BREITHAUPT, EZRA CARL, engineer and businessman; b. 19 Feb. 1866 in Berlin (Kitchener), Upper Canada, sixth of ten children of Louis Breithaupt, a tanner, and Catharine Hailer; d. there unmarried 27 Jan. 1897.

Ezra Carl Breithaupt’s father, originally from Germany, was living in Buffalo, N.Y., by 1853, when he married Catharine Hailer, the daughter of German immigrants to Berlin, Upper Canada. A fifth-generation tanner, he had inherited his father’s interest in a tannery in Buffalo, but around 1857 he set up another in Berlin and in 1861 moved his family and his firm there. The family became active in Zion Evangelical Church and in local business and politics. At the time of his death in 1880, Louis was mayor of Berlin. His elder sons were to continue the leather business and would be involved in establishing the Berlin Gas Company around 1883.

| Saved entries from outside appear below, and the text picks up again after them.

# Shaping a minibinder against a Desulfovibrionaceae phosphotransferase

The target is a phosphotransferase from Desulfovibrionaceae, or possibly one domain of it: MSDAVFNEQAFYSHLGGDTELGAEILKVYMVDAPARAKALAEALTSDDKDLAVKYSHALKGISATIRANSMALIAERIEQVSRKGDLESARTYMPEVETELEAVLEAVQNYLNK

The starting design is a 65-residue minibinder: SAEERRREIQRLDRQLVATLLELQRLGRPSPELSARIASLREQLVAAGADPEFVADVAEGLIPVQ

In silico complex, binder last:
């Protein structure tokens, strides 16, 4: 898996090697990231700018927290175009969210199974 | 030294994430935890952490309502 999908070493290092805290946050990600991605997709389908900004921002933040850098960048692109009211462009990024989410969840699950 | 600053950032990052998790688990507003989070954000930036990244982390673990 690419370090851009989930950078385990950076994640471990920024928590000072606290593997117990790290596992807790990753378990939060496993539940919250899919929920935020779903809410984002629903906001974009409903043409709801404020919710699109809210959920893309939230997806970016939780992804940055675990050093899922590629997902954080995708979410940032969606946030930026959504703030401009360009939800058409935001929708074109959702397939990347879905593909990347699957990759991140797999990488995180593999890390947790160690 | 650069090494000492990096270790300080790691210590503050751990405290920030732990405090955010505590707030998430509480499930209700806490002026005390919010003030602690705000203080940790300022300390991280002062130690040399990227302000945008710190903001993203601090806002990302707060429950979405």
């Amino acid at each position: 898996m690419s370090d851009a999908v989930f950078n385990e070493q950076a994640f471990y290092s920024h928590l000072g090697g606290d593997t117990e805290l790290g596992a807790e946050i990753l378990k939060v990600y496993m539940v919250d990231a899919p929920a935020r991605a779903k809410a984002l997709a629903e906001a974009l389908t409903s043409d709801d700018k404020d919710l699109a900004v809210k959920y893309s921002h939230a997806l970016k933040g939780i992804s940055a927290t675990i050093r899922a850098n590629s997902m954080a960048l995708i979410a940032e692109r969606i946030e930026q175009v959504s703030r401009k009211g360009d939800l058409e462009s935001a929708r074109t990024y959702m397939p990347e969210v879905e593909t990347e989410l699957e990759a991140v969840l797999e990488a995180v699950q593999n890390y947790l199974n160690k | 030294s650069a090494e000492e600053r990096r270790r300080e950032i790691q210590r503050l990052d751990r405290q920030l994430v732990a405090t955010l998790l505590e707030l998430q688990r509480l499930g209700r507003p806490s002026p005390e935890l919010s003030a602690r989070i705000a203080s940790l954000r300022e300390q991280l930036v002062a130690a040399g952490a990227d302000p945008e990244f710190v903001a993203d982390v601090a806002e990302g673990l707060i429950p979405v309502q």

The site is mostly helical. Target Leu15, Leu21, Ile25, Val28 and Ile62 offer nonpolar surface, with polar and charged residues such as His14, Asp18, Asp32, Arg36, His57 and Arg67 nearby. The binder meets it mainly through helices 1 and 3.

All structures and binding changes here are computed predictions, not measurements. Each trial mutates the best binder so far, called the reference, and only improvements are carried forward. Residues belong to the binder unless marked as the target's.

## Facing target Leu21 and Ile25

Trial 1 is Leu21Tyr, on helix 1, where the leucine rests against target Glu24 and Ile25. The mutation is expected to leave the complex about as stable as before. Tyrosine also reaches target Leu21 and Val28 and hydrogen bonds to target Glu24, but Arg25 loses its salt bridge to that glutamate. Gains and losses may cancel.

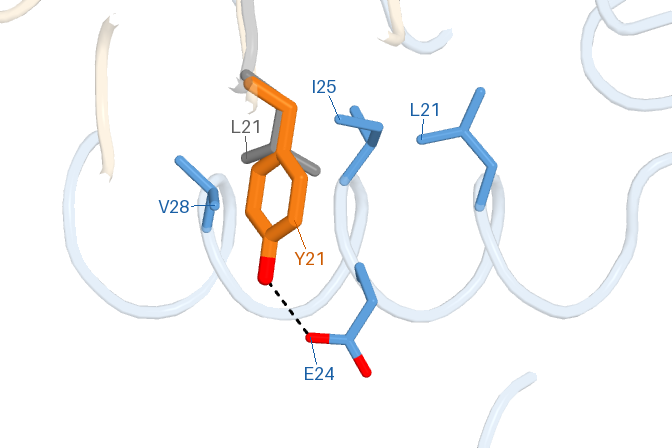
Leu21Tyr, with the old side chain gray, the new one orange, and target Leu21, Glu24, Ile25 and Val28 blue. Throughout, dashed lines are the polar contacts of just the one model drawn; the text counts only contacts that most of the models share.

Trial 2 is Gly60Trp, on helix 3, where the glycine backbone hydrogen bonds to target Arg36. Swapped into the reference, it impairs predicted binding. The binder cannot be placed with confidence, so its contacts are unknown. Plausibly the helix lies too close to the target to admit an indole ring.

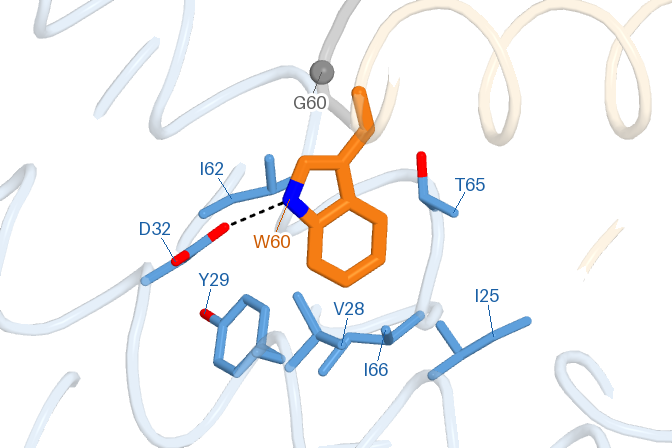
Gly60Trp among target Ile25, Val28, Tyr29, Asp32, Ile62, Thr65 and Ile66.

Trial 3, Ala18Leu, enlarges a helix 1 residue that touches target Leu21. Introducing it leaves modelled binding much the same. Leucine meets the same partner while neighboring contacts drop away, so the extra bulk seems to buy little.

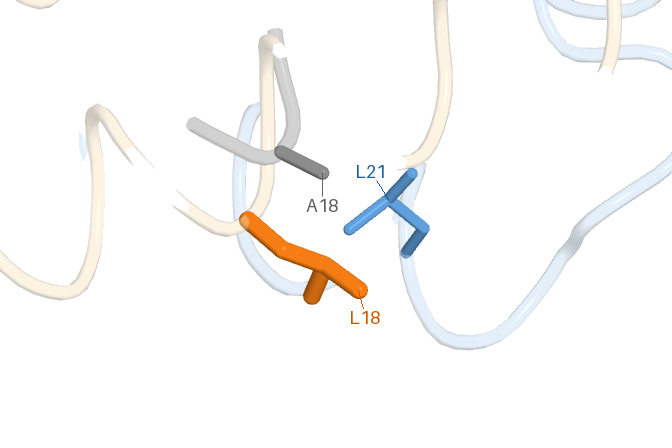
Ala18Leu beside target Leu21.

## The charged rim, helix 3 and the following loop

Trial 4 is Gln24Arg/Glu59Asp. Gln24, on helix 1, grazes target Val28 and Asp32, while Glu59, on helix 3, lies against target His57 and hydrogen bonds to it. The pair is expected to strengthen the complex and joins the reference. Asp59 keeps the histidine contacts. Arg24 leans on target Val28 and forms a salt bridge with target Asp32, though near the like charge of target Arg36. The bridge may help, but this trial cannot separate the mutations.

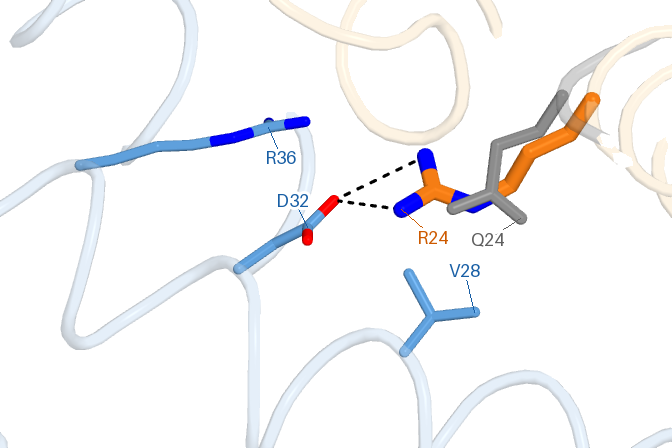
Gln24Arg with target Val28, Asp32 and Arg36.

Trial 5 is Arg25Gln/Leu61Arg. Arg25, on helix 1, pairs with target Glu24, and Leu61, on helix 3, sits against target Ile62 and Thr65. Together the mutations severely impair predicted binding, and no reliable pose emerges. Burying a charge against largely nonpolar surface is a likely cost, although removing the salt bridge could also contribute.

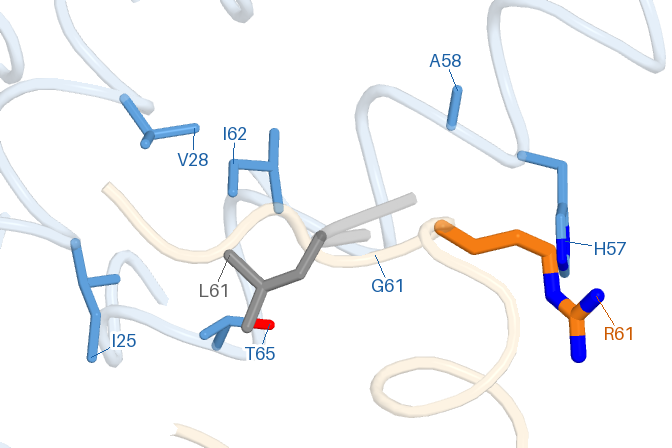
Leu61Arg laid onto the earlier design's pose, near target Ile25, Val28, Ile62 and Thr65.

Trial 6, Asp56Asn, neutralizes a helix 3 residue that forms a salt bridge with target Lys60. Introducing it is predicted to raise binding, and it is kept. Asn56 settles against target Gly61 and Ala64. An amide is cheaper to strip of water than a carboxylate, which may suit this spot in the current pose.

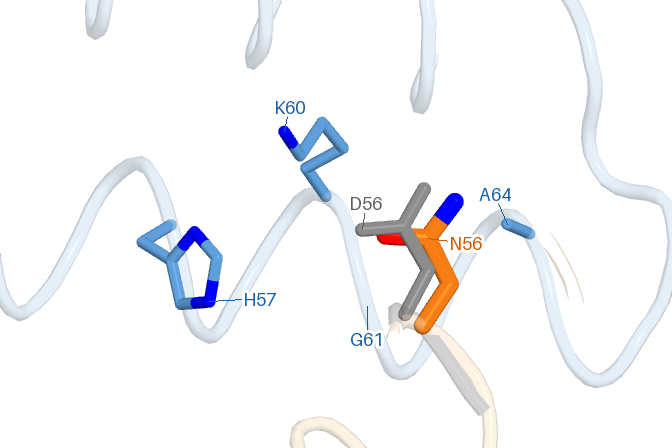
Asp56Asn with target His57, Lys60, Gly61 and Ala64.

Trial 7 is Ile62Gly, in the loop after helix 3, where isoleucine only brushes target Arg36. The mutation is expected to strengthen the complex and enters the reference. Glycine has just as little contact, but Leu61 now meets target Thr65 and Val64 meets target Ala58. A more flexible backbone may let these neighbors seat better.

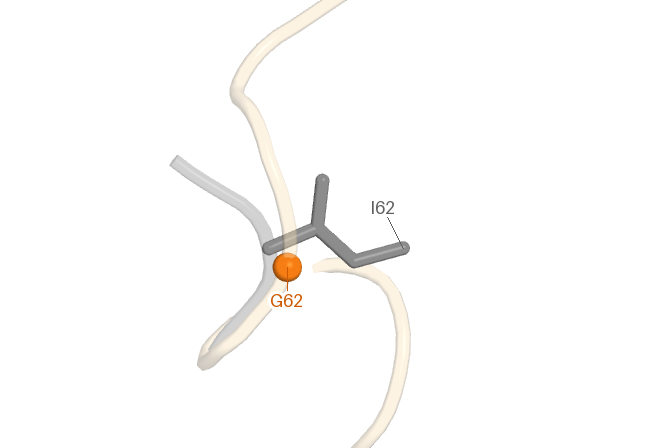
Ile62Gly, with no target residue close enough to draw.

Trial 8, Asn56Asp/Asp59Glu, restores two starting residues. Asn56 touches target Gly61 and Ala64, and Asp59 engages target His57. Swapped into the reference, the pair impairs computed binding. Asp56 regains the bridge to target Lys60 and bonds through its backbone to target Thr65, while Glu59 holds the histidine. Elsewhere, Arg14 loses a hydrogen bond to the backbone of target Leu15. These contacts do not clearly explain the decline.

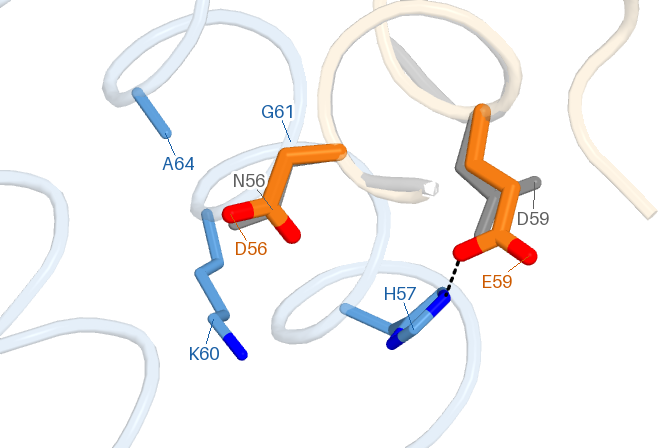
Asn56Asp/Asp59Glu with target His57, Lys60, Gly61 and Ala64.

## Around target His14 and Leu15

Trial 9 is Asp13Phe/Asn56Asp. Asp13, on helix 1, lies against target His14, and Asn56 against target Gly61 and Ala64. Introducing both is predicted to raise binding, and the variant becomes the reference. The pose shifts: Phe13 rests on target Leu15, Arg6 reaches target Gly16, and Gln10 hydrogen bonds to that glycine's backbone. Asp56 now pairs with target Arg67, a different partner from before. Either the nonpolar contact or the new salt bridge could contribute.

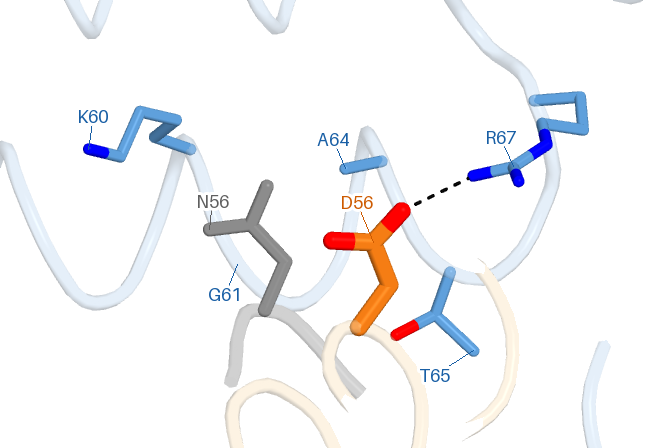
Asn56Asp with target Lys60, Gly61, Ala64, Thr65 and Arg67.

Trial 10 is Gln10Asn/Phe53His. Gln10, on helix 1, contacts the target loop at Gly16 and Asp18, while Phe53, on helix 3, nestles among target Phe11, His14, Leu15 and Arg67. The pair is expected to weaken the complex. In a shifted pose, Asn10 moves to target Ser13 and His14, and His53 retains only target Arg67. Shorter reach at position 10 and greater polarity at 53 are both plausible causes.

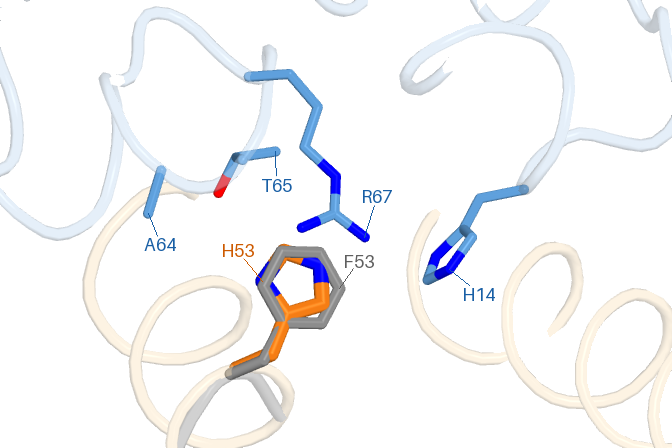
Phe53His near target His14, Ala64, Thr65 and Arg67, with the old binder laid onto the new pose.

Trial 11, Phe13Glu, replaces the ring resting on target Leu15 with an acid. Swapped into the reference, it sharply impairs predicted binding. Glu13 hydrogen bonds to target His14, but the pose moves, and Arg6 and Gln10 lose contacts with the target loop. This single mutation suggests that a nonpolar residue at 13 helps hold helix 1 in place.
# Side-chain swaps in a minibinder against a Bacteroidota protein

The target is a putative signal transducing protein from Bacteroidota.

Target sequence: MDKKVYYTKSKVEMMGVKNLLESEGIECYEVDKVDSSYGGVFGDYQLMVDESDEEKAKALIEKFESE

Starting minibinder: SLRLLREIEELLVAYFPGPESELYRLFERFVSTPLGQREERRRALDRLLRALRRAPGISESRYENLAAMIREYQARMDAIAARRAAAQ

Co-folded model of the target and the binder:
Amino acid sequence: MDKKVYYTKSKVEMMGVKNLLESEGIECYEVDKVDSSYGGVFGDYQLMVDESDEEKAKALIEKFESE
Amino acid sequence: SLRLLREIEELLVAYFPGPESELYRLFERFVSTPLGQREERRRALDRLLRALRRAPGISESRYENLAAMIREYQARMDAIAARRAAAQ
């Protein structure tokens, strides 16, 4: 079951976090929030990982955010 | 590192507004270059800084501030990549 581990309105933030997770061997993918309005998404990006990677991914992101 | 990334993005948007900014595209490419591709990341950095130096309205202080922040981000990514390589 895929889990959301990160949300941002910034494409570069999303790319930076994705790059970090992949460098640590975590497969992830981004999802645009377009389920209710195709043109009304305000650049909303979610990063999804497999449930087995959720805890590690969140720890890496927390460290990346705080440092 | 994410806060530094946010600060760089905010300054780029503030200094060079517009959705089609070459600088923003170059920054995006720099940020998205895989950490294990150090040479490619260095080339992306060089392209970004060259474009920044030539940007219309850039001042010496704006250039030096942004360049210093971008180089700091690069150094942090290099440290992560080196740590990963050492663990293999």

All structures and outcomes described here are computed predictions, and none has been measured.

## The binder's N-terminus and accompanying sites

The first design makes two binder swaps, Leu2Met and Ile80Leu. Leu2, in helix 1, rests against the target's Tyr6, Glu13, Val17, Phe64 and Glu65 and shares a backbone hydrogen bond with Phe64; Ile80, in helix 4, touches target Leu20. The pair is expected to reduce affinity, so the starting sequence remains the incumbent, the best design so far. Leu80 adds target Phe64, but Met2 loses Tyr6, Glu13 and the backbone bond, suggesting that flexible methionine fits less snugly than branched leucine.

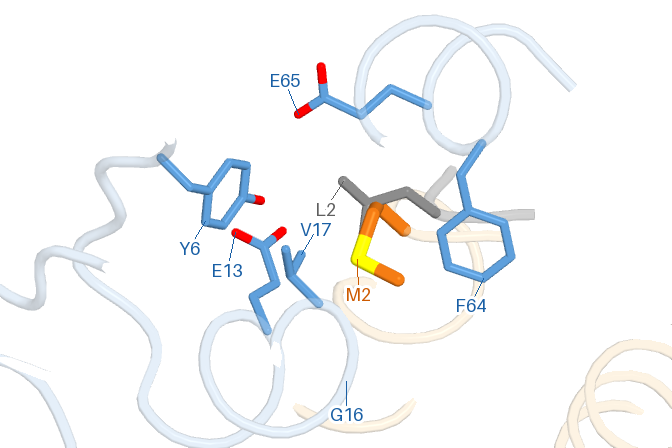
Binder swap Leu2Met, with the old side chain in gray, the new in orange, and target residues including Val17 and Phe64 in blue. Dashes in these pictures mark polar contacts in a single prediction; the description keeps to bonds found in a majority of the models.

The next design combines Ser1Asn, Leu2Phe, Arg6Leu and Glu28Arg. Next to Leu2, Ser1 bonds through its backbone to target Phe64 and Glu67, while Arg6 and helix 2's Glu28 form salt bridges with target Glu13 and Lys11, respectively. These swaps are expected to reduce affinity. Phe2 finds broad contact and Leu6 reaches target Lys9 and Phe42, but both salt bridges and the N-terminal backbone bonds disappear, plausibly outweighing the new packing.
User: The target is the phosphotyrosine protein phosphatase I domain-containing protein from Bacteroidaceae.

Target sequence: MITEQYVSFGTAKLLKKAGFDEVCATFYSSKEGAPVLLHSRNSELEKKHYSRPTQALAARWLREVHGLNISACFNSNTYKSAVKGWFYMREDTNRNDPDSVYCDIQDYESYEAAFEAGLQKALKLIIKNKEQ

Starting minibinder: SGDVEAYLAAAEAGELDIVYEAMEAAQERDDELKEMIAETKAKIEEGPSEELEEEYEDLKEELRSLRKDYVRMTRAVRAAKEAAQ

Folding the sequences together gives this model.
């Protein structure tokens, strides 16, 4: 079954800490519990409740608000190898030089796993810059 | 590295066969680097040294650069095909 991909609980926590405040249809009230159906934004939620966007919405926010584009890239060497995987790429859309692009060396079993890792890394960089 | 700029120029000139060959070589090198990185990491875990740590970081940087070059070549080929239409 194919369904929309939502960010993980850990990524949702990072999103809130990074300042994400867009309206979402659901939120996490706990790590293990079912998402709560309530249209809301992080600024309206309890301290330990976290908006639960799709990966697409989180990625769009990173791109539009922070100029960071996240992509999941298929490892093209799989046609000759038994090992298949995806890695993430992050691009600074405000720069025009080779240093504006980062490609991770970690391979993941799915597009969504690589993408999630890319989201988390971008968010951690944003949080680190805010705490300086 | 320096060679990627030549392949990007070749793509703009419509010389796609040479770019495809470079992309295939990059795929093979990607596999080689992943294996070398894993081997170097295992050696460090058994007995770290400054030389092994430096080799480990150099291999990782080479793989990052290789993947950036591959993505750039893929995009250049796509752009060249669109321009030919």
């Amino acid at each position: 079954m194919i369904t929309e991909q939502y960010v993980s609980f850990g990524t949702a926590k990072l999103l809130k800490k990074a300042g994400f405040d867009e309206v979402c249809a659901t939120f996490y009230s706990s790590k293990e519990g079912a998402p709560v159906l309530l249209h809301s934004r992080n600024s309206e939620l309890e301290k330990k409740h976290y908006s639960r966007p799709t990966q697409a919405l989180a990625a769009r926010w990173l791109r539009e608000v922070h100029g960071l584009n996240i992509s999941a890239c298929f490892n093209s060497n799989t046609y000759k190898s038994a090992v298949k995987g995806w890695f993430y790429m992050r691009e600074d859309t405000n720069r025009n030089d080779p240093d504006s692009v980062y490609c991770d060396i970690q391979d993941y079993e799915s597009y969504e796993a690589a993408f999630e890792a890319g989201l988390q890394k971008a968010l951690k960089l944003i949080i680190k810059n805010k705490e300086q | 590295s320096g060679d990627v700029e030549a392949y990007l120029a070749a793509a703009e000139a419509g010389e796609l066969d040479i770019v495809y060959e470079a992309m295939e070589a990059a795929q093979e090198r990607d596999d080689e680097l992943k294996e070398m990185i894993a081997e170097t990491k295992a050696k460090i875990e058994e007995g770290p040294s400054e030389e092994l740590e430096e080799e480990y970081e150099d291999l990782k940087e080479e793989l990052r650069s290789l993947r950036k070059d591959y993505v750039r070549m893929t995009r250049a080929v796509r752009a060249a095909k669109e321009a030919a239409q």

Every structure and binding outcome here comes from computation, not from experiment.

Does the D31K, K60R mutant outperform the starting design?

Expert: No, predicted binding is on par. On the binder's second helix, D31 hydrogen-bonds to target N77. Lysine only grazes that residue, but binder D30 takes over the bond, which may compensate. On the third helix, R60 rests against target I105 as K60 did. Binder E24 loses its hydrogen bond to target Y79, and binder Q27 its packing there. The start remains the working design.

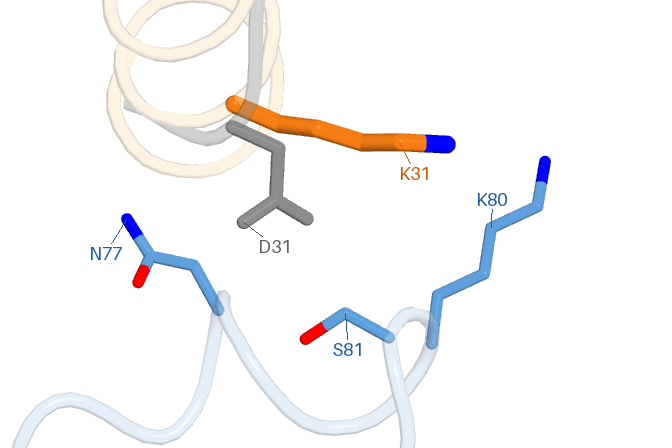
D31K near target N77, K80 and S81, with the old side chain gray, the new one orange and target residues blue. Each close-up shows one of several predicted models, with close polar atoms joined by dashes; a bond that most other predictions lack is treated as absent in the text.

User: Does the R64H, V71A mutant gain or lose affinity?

Ezra Carl Breithaupt (usually known as Carl) attended public and high schools in his native town, and from 1883 to 1887 took a general course at the evangelical North-Western College in Naperville, Ill. For several years afterwards, he had health problems, possibly respiratory in nature, which led him to winter with the family physician, Dr David Sovereign Bowlby, in Bermuda and in Texas. Breithaupt’s choice of profession was probably influenced by his family’s involvement in the Berlin Gas Company. In the autumn of 1890 he began the two-year course in applied electricity offered at Johns Hopkins University in Baltimore since 1886. He was certificated in applied electricity in 1892.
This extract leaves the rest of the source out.